ASSIGNED TASK
Count the lines of the data that have the word "beside", then report the number without anything else.

INPUT RECORDS
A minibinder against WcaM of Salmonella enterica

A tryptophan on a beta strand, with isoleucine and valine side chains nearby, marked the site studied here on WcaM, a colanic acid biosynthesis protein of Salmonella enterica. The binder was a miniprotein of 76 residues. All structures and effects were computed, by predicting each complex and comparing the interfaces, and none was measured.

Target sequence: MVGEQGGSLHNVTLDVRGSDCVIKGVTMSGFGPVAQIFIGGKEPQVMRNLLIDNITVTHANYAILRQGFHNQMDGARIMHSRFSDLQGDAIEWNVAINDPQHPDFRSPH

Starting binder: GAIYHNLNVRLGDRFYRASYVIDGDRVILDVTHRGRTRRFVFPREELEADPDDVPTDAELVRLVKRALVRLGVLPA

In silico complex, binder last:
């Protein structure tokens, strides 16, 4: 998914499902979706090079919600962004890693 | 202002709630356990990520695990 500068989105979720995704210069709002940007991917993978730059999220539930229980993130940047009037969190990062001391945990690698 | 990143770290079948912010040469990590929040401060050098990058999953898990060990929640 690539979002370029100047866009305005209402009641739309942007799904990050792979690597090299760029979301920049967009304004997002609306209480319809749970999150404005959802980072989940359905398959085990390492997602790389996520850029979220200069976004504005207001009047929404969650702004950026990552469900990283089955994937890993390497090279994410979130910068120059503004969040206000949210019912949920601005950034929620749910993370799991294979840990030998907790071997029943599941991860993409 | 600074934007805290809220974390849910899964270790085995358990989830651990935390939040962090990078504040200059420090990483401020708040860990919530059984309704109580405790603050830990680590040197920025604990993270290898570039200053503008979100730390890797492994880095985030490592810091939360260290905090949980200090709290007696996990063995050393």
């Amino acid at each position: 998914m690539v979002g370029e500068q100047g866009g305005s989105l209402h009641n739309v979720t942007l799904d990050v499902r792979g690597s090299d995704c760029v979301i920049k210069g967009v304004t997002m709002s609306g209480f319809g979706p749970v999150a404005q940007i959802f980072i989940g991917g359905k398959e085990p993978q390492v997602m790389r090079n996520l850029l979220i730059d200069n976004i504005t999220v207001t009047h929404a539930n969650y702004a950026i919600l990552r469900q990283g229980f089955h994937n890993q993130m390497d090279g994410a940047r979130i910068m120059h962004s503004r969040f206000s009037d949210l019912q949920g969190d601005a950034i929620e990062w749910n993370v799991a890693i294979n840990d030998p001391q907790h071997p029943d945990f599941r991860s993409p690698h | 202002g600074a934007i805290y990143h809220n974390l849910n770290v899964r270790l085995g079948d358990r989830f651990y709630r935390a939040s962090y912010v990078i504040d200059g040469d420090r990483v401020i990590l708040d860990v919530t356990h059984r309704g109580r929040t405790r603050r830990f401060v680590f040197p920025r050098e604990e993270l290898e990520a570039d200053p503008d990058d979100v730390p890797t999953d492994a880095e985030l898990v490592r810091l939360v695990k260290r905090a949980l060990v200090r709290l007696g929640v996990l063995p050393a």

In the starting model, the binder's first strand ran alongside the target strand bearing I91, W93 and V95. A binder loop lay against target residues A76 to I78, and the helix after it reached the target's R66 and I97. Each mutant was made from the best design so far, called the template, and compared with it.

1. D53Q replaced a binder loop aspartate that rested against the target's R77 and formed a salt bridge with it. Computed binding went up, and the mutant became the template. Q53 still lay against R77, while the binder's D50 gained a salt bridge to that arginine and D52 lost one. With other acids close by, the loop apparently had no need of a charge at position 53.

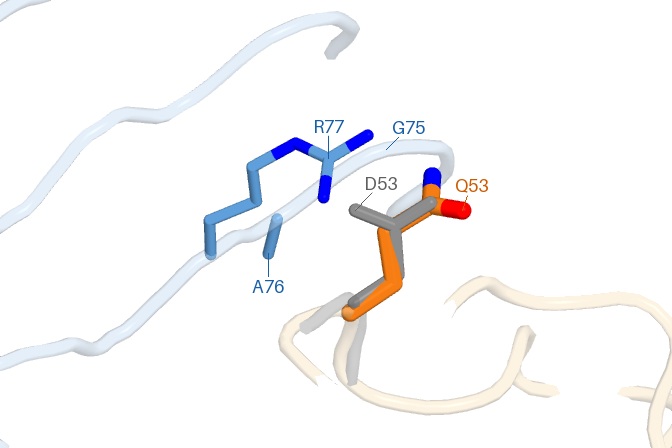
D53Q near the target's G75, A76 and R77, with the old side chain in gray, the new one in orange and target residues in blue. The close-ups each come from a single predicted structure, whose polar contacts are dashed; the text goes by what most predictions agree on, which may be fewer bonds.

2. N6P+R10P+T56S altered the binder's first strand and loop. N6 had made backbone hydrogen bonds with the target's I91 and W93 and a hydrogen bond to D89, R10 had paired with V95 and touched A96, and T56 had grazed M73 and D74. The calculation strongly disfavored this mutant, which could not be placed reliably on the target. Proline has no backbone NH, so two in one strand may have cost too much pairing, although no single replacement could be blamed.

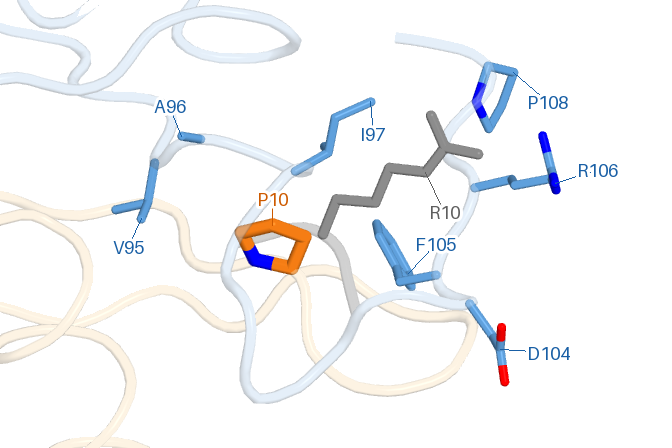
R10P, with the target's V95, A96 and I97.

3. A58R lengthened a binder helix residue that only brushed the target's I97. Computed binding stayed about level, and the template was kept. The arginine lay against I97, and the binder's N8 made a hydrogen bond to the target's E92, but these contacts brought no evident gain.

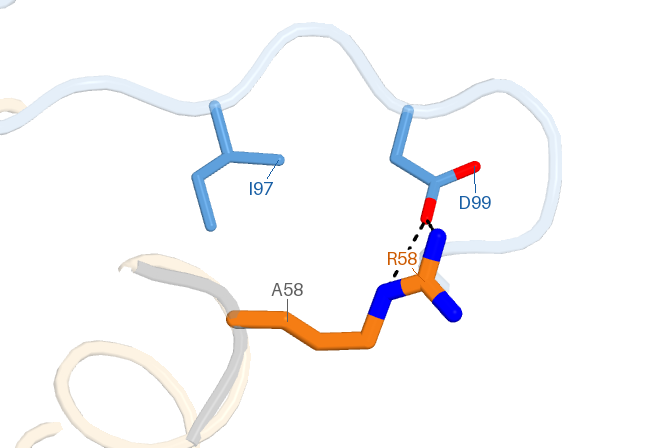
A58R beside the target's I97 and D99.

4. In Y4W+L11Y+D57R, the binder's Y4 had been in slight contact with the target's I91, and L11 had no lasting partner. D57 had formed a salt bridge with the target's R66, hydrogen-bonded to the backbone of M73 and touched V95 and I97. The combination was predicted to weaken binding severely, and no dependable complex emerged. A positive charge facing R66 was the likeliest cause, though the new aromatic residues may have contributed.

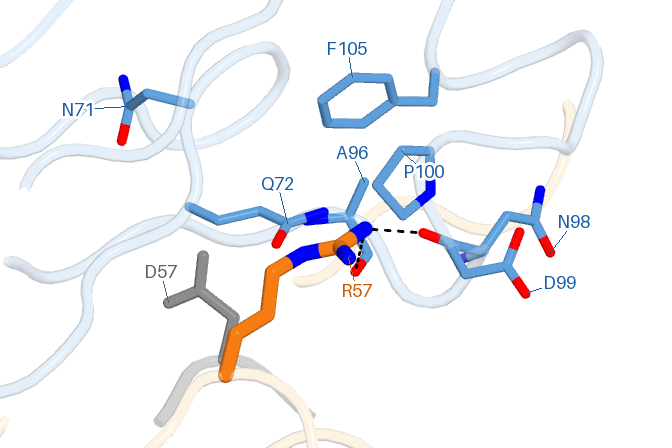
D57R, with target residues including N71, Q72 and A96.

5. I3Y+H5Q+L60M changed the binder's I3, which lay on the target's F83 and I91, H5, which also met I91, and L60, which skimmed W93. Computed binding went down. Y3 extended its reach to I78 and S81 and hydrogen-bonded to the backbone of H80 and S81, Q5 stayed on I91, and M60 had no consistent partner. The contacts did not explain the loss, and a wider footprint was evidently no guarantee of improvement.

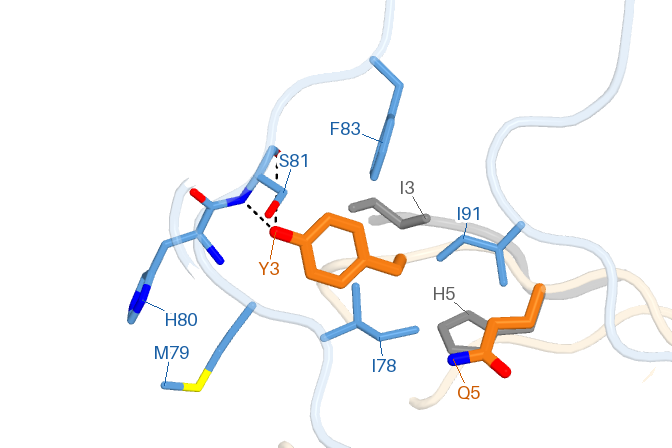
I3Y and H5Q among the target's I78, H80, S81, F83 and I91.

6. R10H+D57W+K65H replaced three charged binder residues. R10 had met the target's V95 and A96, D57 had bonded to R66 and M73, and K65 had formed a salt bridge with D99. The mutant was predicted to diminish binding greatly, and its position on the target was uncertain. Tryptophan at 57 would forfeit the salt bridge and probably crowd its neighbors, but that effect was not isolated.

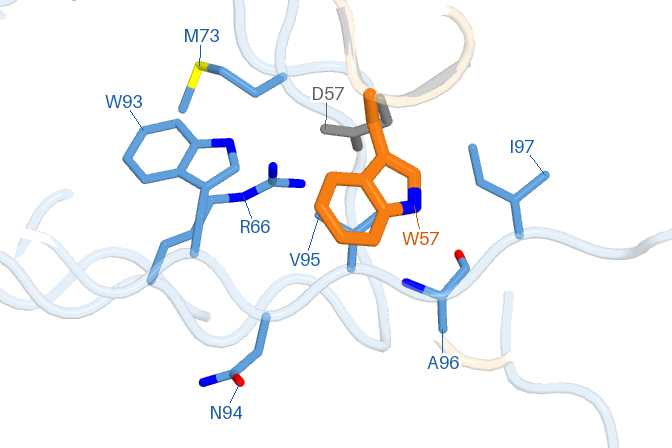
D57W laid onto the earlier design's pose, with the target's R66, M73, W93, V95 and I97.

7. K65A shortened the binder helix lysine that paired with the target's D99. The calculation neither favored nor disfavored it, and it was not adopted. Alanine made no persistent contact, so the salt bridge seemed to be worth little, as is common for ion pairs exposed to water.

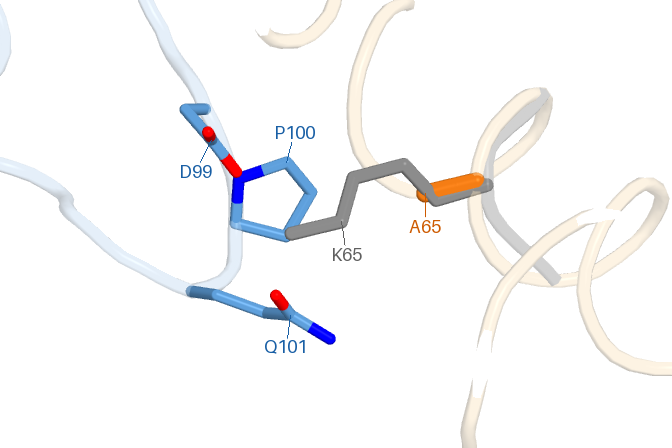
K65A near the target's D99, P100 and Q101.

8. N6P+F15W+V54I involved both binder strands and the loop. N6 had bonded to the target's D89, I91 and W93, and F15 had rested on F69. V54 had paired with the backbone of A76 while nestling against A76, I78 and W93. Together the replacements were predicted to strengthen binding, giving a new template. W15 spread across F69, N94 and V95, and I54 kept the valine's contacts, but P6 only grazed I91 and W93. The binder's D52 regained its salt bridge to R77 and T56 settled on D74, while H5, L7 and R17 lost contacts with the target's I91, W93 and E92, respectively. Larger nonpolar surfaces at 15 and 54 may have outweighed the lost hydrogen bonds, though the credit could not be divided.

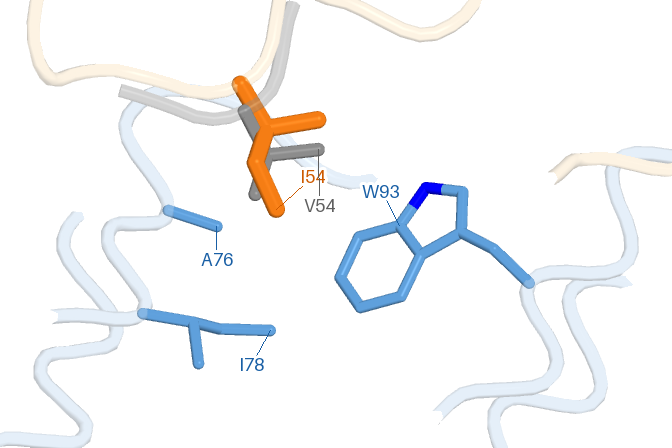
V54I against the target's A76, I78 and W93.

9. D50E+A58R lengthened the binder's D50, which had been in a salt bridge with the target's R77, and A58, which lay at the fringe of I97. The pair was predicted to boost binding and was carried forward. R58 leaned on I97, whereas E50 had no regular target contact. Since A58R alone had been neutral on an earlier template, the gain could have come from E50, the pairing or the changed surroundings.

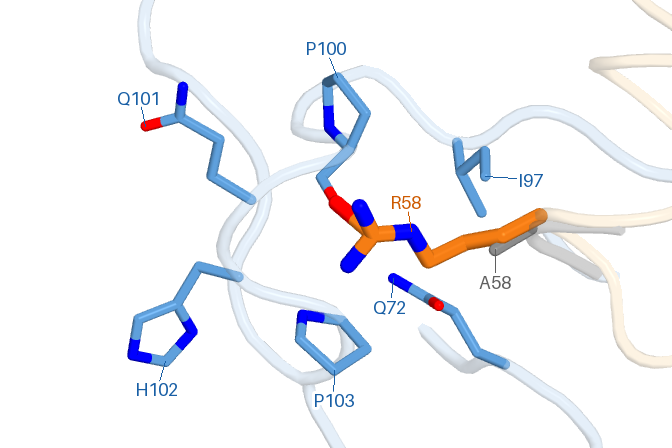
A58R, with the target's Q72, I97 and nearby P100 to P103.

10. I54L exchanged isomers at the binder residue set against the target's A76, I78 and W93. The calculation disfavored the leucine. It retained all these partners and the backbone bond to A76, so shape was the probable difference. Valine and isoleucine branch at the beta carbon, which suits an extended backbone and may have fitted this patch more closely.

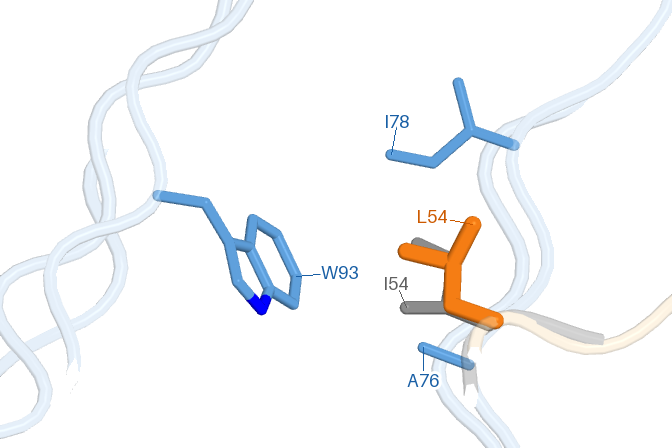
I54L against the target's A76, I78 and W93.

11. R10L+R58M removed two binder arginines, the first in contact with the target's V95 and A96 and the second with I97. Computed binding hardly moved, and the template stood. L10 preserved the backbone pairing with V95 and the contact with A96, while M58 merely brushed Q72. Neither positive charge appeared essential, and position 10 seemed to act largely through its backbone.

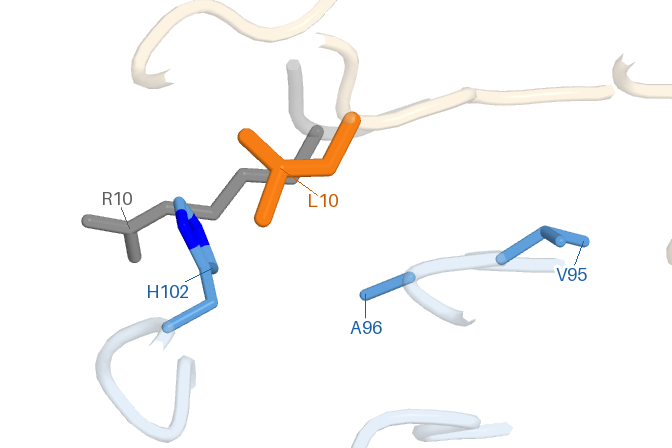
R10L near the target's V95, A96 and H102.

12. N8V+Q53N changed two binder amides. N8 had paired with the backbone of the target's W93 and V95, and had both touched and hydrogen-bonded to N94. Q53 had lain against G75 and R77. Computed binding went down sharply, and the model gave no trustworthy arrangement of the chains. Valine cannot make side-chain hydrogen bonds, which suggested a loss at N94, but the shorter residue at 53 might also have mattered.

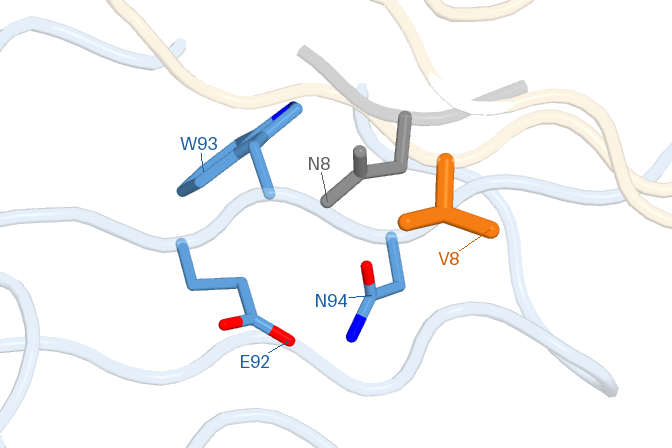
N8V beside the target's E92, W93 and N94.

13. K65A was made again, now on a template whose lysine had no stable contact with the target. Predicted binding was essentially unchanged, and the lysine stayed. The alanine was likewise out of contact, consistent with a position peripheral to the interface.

OUTPUT
2